The difference between the outcomes in these two cases turned on the amount of originality that the creator contributed to the 3D model. How originality was measured is not clear, and therefore how much originality is required for a 3D model to be copyrightable is not clear. Nor, in either case, was there a framework laid out for answering these questions with regard to 3D scans or in general.
This issue entered the public eye when the Neues Museum got into a legal spat with a German citizen, Cosmo Wenman, over the copyrightability of a digital scan of the 3364-year-old bust of Nefertiti. In November of 2019, the museum released their digital scan of the bust to Wenman who proceeded to publish the scan online. The scan the museum released to Wenman was unaltered except for a copyright notice placed on the base of the digital scan.
While discussion of the copyright status of documentary-style photographs of public domain works or of 3D scans may seem like a niche issue, the precedents from cases dealing with these issues can have effects on broader issues. While much of the commentary about these cases has focused on implications regarding access to cultural heritage, the cases actually being litigated are commercial in nature.

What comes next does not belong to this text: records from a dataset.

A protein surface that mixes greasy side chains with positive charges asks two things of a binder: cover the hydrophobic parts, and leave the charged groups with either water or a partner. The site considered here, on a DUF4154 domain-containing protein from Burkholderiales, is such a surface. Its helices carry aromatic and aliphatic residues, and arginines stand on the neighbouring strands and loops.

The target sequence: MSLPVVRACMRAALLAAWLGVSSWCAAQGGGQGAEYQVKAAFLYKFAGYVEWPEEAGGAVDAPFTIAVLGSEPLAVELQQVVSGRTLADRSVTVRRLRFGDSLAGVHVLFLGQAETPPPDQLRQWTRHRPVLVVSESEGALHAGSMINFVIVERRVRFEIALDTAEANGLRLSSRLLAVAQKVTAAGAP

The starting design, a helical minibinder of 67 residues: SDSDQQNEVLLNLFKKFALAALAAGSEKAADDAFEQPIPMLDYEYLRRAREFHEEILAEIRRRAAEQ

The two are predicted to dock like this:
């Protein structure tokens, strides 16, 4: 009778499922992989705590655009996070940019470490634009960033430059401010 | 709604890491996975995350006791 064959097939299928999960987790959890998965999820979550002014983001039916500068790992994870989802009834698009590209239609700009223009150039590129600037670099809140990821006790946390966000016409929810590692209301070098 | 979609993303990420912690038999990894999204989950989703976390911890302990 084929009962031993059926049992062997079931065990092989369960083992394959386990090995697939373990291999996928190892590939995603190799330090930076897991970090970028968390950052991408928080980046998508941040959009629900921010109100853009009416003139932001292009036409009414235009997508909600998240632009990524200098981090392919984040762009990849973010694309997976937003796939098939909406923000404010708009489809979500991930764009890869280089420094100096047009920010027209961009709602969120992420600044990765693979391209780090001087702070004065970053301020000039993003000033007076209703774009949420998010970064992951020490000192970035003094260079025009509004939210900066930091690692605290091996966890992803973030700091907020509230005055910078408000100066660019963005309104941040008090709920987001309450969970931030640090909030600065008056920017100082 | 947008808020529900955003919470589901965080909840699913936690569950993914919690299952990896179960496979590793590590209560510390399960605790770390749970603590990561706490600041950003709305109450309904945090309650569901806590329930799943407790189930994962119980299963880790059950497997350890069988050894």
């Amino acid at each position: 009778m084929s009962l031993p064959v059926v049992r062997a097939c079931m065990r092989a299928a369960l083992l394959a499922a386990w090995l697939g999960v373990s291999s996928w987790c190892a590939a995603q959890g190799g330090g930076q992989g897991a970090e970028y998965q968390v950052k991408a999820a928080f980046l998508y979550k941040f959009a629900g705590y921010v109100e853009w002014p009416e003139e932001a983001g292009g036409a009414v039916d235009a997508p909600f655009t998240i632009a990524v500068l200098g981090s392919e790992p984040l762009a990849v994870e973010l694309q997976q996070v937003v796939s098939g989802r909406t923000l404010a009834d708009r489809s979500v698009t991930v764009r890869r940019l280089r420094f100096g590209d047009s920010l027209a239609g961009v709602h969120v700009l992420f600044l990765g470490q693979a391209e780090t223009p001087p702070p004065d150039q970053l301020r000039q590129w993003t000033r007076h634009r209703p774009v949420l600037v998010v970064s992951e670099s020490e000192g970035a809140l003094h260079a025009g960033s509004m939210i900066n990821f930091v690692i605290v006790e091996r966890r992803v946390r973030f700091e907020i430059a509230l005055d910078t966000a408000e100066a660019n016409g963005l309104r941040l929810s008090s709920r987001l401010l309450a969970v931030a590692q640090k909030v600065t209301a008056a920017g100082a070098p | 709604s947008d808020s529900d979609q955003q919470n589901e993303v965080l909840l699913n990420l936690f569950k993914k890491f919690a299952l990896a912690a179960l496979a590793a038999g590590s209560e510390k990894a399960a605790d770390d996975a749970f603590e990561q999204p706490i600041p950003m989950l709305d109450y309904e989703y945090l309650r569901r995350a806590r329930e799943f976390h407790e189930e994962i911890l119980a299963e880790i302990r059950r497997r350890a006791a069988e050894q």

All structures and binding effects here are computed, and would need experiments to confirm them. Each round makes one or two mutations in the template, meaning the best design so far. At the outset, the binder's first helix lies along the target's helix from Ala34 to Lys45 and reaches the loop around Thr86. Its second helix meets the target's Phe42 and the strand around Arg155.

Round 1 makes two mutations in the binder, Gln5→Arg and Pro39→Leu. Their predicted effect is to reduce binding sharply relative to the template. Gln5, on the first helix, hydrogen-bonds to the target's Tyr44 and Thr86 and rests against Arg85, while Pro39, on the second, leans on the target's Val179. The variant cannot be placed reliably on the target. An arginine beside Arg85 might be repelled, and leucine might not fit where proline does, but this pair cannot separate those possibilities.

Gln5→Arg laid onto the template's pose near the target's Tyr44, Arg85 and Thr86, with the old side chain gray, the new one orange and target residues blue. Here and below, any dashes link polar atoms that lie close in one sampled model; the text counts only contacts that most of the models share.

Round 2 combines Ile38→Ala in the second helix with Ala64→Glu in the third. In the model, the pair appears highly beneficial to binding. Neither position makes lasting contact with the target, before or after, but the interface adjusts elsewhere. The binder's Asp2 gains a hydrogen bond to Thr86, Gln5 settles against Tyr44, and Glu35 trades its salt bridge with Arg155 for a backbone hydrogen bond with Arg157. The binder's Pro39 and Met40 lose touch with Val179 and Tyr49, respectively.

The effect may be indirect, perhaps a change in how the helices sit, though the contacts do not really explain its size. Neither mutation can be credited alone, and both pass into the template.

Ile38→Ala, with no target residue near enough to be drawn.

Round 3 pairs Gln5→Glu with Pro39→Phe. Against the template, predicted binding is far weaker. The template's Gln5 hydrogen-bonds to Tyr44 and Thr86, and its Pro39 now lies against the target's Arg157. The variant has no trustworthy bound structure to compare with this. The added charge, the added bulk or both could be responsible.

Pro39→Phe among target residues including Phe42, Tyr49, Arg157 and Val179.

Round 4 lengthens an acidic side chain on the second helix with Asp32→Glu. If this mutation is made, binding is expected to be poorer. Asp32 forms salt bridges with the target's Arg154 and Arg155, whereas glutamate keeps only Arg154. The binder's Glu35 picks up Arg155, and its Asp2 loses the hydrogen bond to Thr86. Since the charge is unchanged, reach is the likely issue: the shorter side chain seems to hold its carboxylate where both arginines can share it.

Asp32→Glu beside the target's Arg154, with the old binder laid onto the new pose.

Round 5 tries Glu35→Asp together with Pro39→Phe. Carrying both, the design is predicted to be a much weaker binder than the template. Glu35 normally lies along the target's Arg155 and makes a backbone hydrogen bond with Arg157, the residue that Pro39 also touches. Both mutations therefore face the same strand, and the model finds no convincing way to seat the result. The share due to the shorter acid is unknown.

Taking their leads from Bridgeman Art Library, Limited, federal courts ruling on the copyrightability of 3D models have gotten into the business of determining the originality of artistic creations. In ruling this way, the courts are assigning themselves the task of defining art. Where is the line between an original creation and a copy in a different medium, whether it be photograph, sculpture, or ink drawing? This is a question that dates back to Plato and Aristotle. Do you think our courts, lawyers, and politicians are capable of answering this age-old question? I don’t. Instead, I advocate that courts should err on the side of overprotecting artists’ ownership of their creations as we have done in the past.
While access to our culture heritage is important, litigating and having courts base their decisions on the lower court Bridgeman case does little to increase access to our culture heritage, while it may further weaken the bargaining power of artists who are already suffering from a lack of control over their product in an ever-increasingly digital age.